***** MATERIAL PROVIDED *****
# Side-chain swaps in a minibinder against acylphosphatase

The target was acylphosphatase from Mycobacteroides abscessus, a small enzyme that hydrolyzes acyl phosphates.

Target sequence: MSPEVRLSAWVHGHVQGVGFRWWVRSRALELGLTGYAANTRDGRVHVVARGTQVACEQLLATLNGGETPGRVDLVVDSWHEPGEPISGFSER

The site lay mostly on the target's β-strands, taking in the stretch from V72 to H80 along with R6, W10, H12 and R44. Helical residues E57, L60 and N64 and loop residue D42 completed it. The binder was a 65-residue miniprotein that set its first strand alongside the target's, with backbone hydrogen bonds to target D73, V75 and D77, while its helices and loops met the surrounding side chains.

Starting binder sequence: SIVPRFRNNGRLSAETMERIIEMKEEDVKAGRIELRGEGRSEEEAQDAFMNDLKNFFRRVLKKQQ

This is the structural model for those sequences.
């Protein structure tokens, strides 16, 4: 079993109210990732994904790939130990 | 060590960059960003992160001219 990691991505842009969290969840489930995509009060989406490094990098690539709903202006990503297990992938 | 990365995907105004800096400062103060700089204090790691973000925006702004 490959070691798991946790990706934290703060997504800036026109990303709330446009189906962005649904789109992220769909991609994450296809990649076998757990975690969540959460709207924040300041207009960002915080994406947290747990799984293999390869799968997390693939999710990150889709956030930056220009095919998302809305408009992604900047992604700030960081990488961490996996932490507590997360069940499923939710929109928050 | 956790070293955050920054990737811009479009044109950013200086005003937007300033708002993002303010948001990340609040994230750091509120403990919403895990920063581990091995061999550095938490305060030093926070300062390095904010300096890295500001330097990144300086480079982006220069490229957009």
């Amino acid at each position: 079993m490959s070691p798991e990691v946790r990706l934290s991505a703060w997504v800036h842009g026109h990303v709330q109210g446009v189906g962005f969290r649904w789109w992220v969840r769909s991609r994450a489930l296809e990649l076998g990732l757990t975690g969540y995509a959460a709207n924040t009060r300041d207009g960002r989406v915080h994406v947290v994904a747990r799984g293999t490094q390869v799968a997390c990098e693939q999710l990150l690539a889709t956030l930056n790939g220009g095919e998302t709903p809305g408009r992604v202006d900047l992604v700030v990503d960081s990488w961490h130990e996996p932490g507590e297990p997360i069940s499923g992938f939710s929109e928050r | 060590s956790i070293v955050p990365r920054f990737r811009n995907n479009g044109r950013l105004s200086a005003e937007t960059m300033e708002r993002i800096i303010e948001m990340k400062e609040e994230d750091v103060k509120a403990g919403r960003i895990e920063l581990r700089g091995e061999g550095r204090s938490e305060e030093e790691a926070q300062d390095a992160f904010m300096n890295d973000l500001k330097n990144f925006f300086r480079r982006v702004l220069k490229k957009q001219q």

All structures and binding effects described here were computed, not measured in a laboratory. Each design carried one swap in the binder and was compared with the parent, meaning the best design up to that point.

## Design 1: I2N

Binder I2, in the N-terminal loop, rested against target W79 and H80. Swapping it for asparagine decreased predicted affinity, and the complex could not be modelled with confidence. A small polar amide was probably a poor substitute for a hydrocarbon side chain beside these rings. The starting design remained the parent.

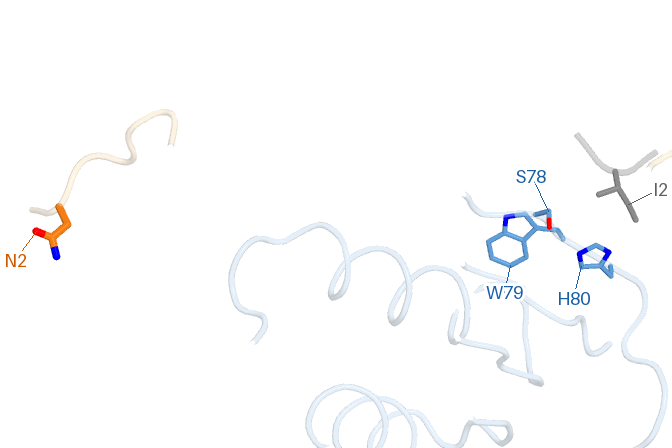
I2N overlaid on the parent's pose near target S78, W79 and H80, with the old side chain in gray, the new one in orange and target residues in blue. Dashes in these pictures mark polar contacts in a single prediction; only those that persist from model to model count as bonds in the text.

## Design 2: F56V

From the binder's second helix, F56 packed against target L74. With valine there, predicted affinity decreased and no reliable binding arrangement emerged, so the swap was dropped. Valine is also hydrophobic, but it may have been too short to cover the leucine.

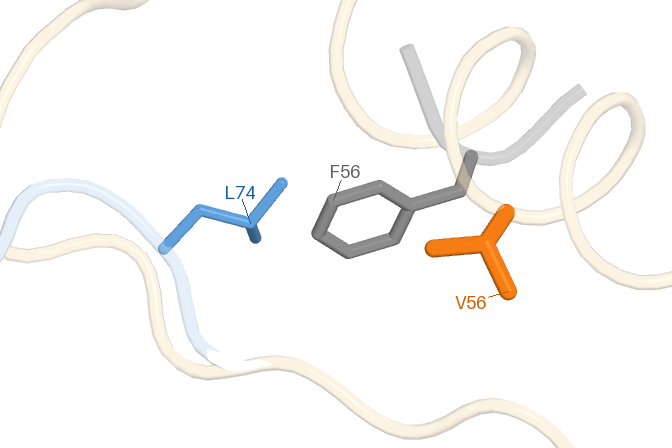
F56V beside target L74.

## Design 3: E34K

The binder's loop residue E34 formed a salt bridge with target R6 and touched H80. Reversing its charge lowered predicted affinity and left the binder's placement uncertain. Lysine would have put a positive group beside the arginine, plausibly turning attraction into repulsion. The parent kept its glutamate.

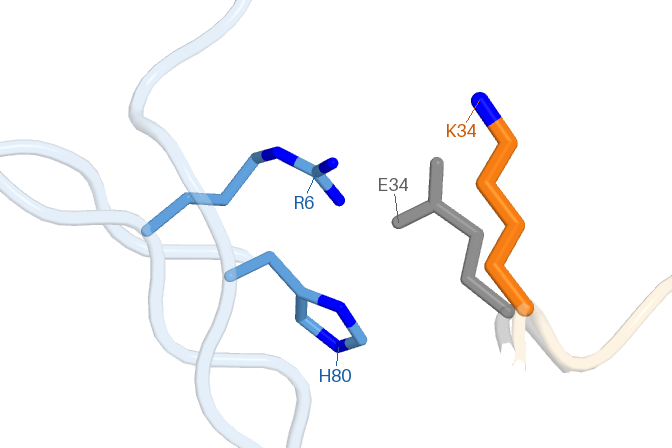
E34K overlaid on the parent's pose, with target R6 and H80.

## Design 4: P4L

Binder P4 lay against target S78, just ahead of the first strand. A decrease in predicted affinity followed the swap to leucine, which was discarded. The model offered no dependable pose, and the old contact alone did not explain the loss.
*****
# WHAT YOU ARE ASKED TO DO:
The lines from the start of the entries above through the line containing "This is the" are the ones to return, please; copy them exactly and include both ends.

# WRITTEN SOLUTION:
# Side-chain swaps in a minibinder against acylphosphatase

The target was acylphosphatase from Mycobacteroides abscessus, a small enzyme that hydrolyzes acyl phosphates.

Target sequence: MSPEVRLSAWVHGHVQGVGFRWWVRSRALELGLTGYAANTRDGRVHVVARGTQVACEQLLATLNGGETPGRVDLVVDSWHEPGEPISGFSER

The site lay mostly on the target's β-strands, taking in the stretch from V72 to H80 along with R6, W10, H12 and R44. Helical residues E57, L60 and N64 and loop residue D42 completed it. The binder was a 65-residue miniprotein that set its first strand alongside the target's, with backbone hydrogen bonds to target D73, V75 and D77, while its helices and loops met the surrounding side chains.

Starting binder sequence: SIVPRFRNNGRLSAETMERIIEMKEEDVKAGRIELRGEGRSEEEAQDAFMNDLKNFFRRVLKKQQ

This is the structural model for those sequences.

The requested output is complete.